- **Data for processing**
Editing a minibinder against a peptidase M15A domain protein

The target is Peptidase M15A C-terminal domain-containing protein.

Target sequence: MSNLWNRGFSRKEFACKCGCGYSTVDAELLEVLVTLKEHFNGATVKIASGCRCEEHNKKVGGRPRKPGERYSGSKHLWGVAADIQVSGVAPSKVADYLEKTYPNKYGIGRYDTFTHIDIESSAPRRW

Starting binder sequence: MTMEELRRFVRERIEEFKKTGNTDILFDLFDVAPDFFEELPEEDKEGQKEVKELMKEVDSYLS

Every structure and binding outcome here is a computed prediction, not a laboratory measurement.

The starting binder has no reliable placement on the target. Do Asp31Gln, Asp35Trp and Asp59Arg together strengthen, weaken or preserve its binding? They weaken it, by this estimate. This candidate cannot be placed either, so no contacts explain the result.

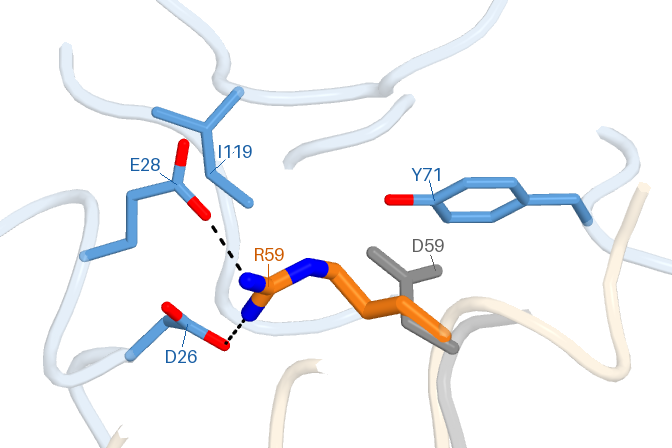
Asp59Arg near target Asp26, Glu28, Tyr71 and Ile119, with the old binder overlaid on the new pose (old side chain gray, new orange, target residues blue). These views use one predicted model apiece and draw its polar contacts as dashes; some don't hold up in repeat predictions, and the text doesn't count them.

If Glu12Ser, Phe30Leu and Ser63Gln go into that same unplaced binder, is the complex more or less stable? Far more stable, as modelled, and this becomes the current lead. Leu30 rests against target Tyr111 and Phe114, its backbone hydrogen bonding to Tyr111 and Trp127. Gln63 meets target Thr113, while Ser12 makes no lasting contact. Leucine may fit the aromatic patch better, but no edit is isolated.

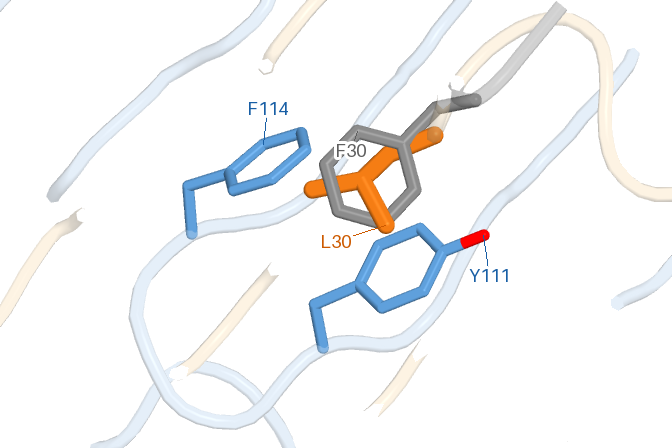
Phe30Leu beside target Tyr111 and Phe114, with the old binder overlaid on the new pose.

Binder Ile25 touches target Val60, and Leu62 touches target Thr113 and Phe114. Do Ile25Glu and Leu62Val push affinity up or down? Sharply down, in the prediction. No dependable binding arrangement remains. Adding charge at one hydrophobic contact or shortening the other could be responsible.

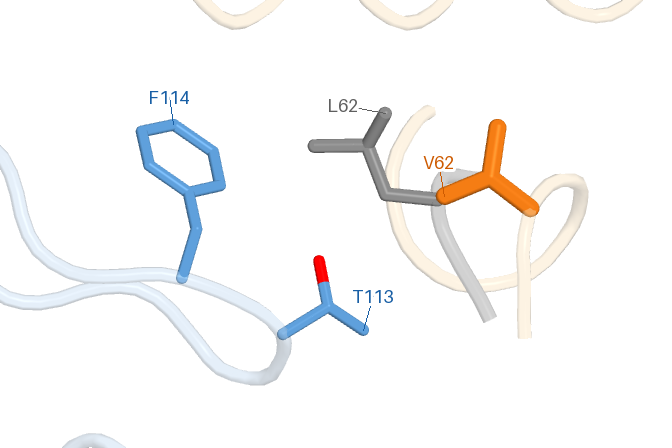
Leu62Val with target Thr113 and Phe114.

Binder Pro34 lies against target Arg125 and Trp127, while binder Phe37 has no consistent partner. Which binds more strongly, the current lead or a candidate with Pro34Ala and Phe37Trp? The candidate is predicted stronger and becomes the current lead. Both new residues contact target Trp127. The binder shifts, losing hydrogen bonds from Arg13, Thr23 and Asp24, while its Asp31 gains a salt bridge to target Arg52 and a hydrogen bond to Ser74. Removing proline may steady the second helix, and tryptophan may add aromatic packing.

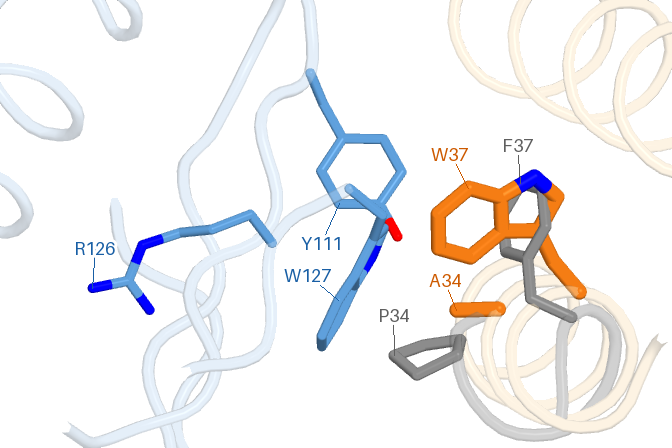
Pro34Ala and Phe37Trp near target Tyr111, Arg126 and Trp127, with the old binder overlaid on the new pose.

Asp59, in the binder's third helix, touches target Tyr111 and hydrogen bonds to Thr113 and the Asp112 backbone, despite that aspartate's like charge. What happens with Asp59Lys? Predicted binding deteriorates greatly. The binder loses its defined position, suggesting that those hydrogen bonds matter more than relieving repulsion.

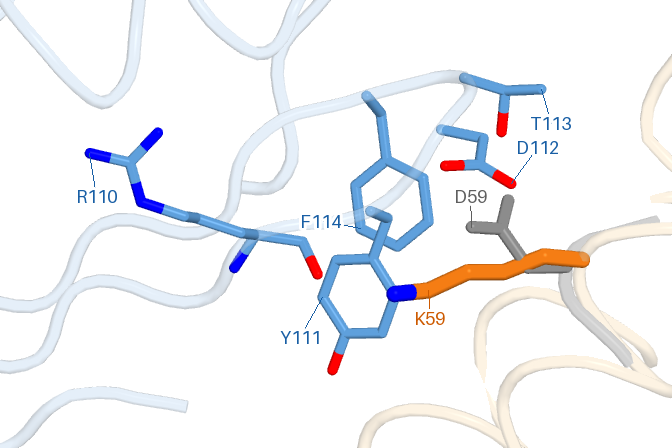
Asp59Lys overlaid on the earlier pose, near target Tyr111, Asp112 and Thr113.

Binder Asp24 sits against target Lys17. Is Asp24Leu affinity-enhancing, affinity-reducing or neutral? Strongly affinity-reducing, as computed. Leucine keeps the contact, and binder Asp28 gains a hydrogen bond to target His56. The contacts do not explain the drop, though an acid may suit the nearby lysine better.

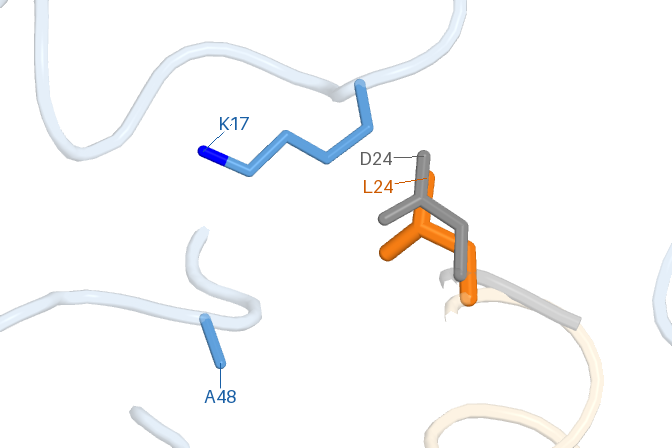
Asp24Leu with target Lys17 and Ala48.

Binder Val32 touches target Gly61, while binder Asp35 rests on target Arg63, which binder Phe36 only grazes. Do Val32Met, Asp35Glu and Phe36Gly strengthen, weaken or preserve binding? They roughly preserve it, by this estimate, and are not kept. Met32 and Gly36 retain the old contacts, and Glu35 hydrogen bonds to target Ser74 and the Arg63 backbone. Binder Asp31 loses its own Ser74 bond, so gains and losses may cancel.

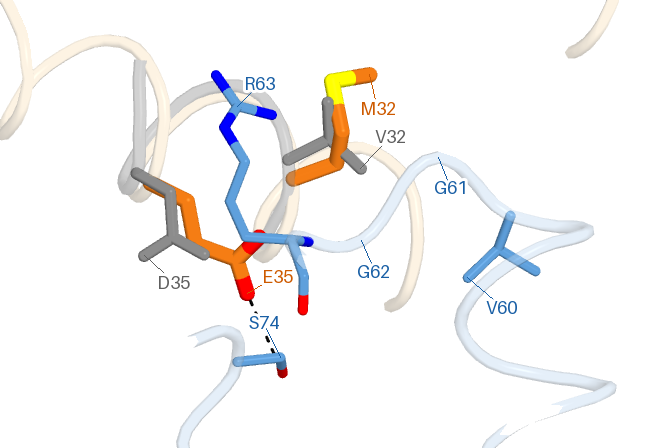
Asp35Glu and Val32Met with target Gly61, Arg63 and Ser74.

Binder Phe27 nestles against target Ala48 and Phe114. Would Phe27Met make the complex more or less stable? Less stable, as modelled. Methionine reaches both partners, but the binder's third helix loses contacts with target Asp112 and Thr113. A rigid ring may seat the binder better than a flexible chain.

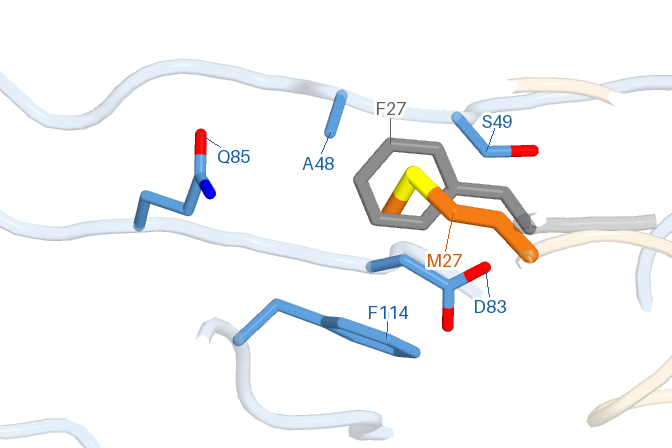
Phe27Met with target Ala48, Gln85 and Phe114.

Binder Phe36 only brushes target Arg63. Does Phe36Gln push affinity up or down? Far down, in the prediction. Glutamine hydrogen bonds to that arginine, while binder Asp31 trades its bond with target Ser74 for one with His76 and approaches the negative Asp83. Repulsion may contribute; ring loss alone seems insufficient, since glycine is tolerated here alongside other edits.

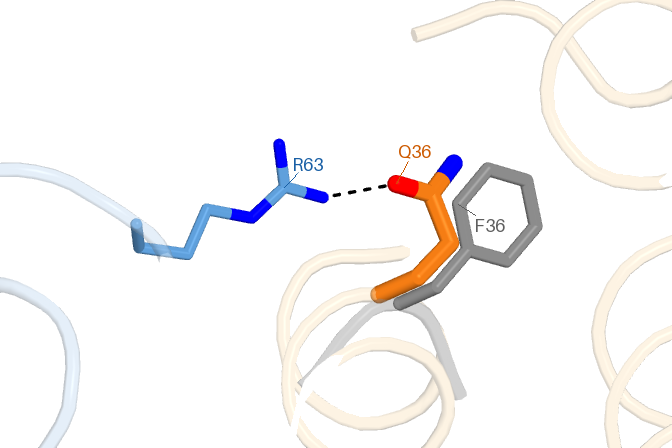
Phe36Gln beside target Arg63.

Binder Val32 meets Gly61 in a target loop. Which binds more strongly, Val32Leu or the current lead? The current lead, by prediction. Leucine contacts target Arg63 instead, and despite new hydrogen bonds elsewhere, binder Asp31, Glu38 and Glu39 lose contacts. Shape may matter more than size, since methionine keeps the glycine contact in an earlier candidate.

- **What this task involves**
The reply should consist only of the lines running from the one with "Binder Asp24 sits" through the end of the material, both included, copied exactly; please omit pictures.

- **Output below**
Binder Asp24 sits against target Lys17. Is Asp24Leu affinity-enhancing, affinity-reducing or neutral? Strongly affinity-reducing, as computed. Leucine keeps the contact, and binder Asp28 gains a hydrogen bond to target His56. The contacts do not explain the drop, though an acid may suit the nearby lysine better.

Asp24Leu with target Lys17 and Ala48.

Binder Val32 touches target Gly61, while binder Asp35 rests on target Arg63, which binder Phe36 only grazes. Do Val32Met, Asp35Glu and Phe36Gly strengthen, weaken or preserve binding? They roughly preserve it, by this estimate, and are not kept. Met32 and Gly36 retain the old contacts, and Glu35 hydrogen bonds to target Ser74 and the Arg63 backbone. Binder Asp31 loses its own Ser74 bond, so gains and losses may cancel.

Asp35Glu and Val32Met with target Gly61, Arg63 and Ser74.

Binder Phe27 nestles against target Ala48 and Phe114. Would Phe27Met make the complex more or less stable? Less stable, as modelled. Methionine reaches both partners, but the binder's third helix loses contacts with target Asp112 and Thr113. A rigid ring may seat the binder better than a flexible chain.

Phe27Met with target Ala48, Gln85 and Phe114.

Binder Phe36 only brushes target Arg63. Does Phe36Gln push affinity up or down? Far down, in the prediction. Glutamine hydrogen bonds to that arginine, while binder Asp31 trades its bond with target Ser74 for one with His76 and approaches the negative Asp83. Repulsion may contribute; ring loss alone seems insufficient, since glycine is tolerated here alongside other edits.

Phe36Gln beside target Arg63.

Binder Val32 meets Gly61 in a target loop. Which binds more strongly, Val32Leu or the current lead? The current lead, by prediction. Leucine contacts target Arg63 instead, and despite new hydrogen bonds elsewhere, binder Asp31, Glu38 and Glu39 lose contacts. Shape may matter more than size, since methionine keeps the glycine contact in an earlier candidate.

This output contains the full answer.